Perdana Menteri Israel menuduh rekannya dari Australia telah “mengkhianati Israel” dan “meninggalkan” komunitas Yahudi Australia, setelah hubungan kedua negara semakin tegang selama berhari-hari.
Benjamin Netanyahu menyatakan pada Selasa bahwa sejarah akan mengingat Anthony Albanese “untuk siapa dia sebenarnya: seorang politisi yang lemah”.
Ini terjadi setelah Australia melarang seorang anggota koalisi pemerintahan Netanyahu yang beraliran kanan-jauh untuk memasuki negara itu pada Senin, dengan visanya dibatalkan menjelang kunjungan yang direncanakan.
Israel, sebagai balasannya, mencabut visa perwakilan Australia untuk Otoritas Palestina, juga menyalahkan pengumuman Canberra pekan lalu bahwa mereka akan mengakui negara Palestina pada bulan September.
Tidak ada tanggapan langsung dari Perdana Menteri Albanese.
Pemimpin oposisi Israel mengkritik pernyataan Netanyahu, menyebutnya sebagai “hadiah” bagi pemimpin Australia.
Yair Lapid menulis di X: “Hal yang paling memperkuat seorang pemimpin di dunia demokratis saat ini adalah konfrontasi dengan Netanyahu, pemimpin yang paling beracun secara politis di dunia Barat.
“Tidak jelas mengapa Bibi bergegas memberi Perdana Menteri Australia hadiah ini.”
Ketegangan diplomatik memanas pada Senin setelah visa politisi Israel kanan-jauh Simcha Rothman dibatalkan jelang kunjungan ke Australia, di mana ia dijadwalkan berbicara di acara yang diselenggarakan oleh Asosiasi Yahudi Australia.
Menteri Dalam Negeri Australia mengatakan kepada Sky News bahwa pemerintah bersikap “tegas terhadap orang-orang yang berusaha datang ke negara kami dan menyebarkan perpecahan”.
Tony Burke menambahkan: “Jika Anda datang ke Australia untuk menyebarkan pesan kebencian dan perpecahan, kami tidak ingin Anda di sini.”
Beberapa jam kemudian, Menteri Luar Negeri Israel Gideon Sa’ar mengatakan dia telah “memerintahkan Kedutaan Besar Israel di Canberra untuk memeriksa secara saksama setiap aplikasi visa resmi Australia untuk masuk ke Israel”.
Dia menambahkan dalam sebuah posting di X: “Sementara antisemitisme sedang meluas di Australia, termasuk manifestasi kekerasan terhadap orang Yahudi dan institusi Yahudi, pemerintah Australia justru memilih untuk menyulutnya”.

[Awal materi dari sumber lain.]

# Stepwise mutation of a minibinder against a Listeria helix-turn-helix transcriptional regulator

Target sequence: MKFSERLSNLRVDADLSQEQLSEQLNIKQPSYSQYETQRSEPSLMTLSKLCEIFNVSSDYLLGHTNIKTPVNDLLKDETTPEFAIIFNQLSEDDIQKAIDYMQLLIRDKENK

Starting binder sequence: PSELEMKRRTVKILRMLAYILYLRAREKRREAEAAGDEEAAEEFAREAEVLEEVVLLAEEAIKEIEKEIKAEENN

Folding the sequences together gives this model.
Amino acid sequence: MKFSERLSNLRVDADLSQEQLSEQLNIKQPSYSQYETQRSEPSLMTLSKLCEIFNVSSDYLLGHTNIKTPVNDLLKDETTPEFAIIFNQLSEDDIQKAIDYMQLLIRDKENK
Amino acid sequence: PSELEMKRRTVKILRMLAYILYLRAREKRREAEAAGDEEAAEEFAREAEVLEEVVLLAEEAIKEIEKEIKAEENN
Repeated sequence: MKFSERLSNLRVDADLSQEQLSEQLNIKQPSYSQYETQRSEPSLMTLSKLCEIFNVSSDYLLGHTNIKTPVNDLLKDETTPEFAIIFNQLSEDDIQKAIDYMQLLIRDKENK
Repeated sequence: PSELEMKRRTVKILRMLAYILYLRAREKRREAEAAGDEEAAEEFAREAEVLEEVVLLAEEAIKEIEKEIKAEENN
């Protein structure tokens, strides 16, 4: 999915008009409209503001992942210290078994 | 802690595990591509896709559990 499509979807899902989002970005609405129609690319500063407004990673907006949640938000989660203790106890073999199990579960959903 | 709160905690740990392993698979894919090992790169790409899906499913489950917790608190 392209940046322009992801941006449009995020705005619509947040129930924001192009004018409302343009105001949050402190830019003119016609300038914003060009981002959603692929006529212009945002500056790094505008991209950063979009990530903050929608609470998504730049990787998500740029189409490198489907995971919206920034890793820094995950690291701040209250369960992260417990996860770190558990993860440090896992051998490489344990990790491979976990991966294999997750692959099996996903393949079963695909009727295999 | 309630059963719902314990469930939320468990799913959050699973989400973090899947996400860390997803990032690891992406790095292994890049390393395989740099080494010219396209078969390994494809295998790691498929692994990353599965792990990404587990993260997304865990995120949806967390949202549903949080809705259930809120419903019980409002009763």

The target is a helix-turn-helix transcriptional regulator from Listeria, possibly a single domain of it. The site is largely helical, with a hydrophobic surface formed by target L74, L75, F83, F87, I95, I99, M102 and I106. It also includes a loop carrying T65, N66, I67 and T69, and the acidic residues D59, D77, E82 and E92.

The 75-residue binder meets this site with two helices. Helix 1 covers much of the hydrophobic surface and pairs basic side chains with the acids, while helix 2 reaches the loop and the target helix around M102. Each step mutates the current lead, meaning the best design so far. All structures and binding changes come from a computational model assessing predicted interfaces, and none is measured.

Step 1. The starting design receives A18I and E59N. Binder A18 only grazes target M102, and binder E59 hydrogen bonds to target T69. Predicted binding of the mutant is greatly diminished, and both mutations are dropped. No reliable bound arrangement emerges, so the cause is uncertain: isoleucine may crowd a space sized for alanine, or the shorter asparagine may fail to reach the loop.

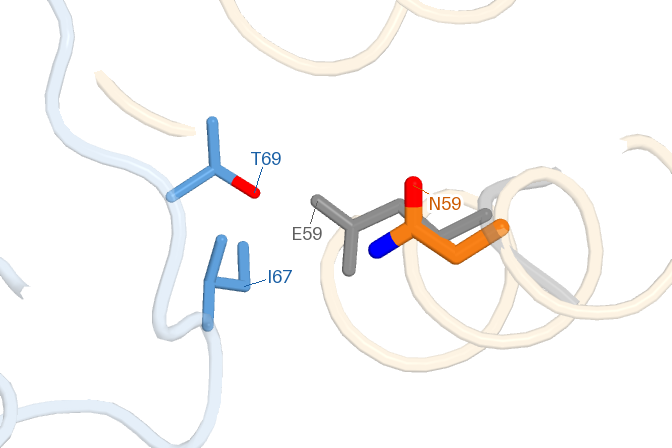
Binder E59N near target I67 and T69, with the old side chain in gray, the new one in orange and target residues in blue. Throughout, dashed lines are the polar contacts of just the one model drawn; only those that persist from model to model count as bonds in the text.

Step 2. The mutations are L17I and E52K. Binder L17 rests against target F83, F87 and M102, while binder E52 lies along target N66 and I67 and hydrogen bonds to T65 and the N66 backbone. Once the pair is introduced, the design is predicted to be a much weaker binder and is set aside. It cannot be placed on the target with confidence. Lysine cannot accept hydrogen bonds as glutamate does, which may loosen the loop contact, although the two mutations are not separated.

Telah terjadi serangkaian serangan antisemit di Australia dalam beberapa bulan terakhir, di tengah ketegangan atas perang Israel-Hamas.

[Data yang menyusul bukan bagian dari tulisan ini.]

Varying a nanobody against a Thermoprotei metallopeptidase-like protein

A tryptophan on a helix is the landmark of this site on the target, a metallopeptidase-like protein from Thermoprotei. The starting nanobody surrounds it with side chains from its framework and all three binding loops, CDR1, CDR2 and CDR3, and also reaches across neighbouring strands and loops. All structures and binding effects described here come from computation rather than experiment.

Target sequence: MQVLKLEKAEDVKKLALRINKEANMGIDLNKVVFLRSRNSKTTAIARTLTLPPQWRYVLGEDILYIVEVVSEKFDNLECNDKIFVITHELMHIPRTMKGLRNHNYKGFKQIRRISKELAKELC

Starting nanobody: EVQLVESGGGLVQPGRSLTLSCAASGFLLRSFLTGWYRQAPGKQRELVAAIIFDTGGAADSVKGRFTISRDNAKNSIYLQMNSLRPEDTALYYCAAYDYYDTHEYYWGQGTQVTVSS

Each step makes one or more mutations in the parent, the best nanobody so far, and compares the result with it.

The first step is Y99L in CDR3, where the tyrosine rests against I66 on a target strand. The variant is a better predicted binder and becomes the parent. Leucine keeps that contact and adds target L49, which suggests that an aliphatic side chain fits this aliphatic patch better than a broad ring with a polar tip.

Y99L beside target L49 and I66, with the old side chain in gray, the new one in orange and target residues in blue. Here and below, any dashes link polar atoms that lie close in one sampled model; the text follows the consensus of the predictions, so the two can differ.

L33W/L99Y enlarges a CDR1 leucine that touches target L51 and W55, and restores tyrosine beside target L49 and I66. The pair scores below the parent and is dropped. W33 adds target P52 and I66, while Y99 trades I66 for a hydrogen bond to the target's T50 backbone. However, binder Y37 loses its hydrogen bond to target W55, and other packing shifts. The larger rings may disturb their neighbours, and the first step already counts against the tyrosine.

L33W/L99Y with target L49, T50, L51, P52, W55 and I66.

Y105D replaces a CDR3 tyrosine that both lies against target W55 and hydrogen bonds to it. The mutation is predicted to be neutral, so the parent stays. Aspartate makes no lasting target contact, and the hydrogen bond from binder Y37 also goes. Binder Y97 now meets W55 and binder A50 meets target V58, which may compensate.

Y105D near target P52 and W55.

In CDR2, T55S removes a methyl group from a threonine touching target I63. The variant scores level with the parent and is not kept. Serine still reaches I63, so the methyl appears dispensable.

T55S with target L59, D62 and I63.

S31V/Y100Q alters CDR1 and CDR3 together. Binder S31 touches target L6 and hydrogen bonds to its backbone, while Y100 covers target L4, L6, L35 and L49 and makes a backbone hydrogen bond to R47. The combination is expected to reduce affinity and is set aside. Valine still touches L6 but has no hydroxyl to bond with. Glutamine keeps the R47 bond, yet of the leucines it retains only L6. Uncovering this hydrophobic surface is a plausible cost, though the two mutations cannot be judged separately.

Australia mengumumkan pada awal Agustus bahwa mereka akan mengakui negara Palestina, dengan Perdana Menteri Albanese mengatakan pada saat itu bahwa Netanyahu “menyangkal” konsekuensi perang terhadap warga sipil.

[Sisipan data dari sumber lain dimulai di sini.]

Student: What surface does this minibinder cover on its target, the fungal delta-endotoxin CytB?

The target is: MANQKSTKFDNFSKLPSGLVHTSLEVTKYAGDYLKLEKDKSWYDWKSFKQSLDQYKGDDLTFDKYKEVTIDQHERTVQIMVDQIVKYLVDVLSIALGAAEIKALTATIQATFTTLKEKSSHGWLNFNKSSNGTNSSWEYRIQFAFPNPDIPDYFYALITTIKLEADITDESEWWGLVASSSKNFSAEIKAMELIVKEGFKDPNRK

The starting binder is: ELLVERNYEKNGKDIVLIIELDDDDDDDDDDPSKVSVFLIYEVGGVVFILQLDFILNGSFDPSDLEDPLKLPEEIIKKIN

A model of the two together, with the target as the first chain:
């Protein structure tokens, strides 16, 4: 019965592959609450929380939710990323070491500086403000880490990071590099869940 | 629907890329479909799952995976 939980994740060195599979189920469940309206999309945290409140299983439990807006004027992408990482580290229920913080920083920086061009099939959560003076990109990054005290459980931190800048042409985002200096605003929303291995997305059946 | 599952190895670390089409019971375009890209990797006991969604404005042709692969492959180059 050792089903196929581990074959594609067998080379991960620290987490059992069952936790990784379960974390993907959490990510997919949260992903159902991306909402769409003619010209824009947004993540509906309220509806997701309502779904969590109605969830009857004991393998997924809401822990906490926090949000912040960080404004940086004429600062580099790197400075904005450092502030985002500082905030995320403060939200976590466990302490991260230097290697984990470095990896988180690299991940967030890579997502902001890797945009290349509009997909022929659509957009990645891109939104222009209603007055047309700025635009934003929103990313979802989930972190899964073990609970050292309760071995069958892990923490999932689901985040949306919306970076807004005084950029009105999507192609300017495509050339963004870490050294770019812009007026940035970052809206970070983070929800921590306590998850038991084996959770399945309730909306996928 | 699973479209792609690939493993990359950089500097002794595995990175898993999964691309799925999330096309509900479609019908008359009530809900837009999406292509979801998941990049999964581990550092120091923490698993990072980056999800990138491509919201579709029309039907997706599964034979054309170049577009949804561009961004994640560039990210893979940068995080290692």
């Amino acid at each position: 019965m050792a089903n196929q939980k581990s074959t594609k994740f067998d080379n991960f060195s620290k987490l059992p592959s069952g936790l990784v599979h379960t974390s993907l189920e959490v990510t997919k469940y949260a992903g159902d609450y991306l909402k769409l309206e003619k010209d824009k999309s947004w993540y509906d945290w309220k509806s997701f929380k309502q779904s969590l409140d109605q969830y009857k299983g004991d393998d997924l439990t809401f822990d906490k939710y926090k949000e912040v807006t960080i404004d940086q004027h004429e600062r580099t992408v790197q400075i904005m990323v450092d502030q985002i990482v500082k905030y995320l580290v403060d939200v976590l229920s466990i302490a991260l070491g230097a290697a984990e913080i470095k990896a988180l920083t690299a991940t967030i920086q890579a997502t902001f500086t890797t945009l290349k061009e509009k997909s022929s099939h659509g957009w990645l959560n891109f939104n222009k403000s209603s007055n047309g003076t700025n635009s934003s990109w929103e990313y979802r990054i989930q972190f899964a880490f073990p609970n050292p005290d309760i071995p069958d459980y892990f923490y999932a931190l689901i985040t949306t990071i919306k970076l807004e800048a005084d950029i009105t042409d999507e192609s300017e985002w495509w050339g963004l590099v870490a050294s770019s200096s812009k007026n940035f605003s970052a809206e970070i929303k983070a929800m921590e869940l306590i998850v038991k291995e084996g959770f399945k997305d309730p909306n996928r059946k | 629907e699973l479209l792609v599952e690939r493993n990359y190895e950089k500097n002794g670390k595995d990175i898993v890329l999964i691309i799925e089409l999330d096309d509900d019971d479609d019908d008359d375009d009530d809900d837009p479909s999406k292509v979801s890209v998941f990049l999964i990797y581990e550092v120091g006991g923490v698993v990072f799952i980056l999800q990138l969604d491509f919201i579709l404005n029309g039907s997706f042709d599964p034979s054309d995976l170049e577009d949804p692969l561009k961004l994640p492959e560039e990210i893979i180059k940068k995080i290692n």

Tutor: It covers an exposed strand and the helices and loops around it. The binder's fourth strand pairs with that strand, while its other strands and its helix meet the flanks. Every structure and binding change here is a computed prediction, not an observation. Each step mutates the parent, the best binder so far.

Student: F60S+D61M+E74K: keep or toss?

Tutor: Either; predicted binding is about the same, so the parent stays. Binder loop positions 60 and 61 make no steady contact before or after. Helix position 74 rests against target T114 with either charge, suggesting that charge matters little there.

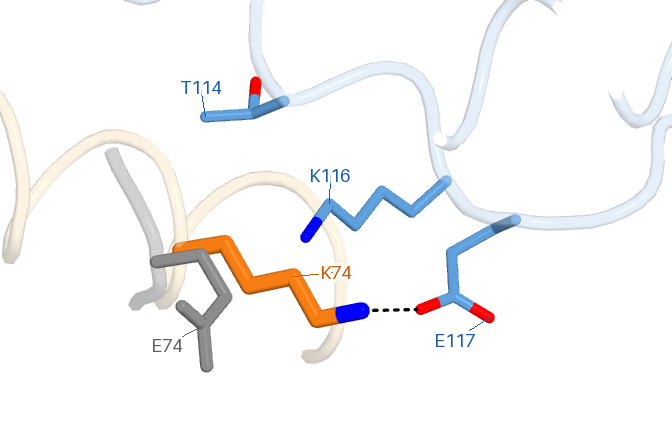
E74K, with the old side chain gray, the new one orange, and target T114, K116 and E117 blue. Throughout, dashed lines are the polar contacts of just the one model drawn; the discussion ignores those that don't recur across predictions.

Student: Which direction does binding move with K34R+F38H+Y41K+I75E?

“Penghentian bantuan yang kita lihat dan kemudian hilangnya nyawa yang kita saksikan di sekitar titik distribusi bantuan, di mana orang-orang yang mengantri untuk makanan dan air kehilangan nyawa mereka, sama sekali tidak dapat diterima,” ujarnya.
Pengumuman itu menyusul langkah serupa yang diambil oleh Inggris, Prancis, dan Kanada.
Sebagai tanggapan, Netanyahu melancarkan serangan pedas terhadap para pemimpin ketiga negara itu, menuduh Sir Keir Starmer, Emmanuel Macron, dan Mark Carney memihak “pembunuh massal, pemerkosa, pembunuh bayi dan penculik”.
Negara Palestina saat ini diakui oleh 147 dari 193 negara anggota PBB.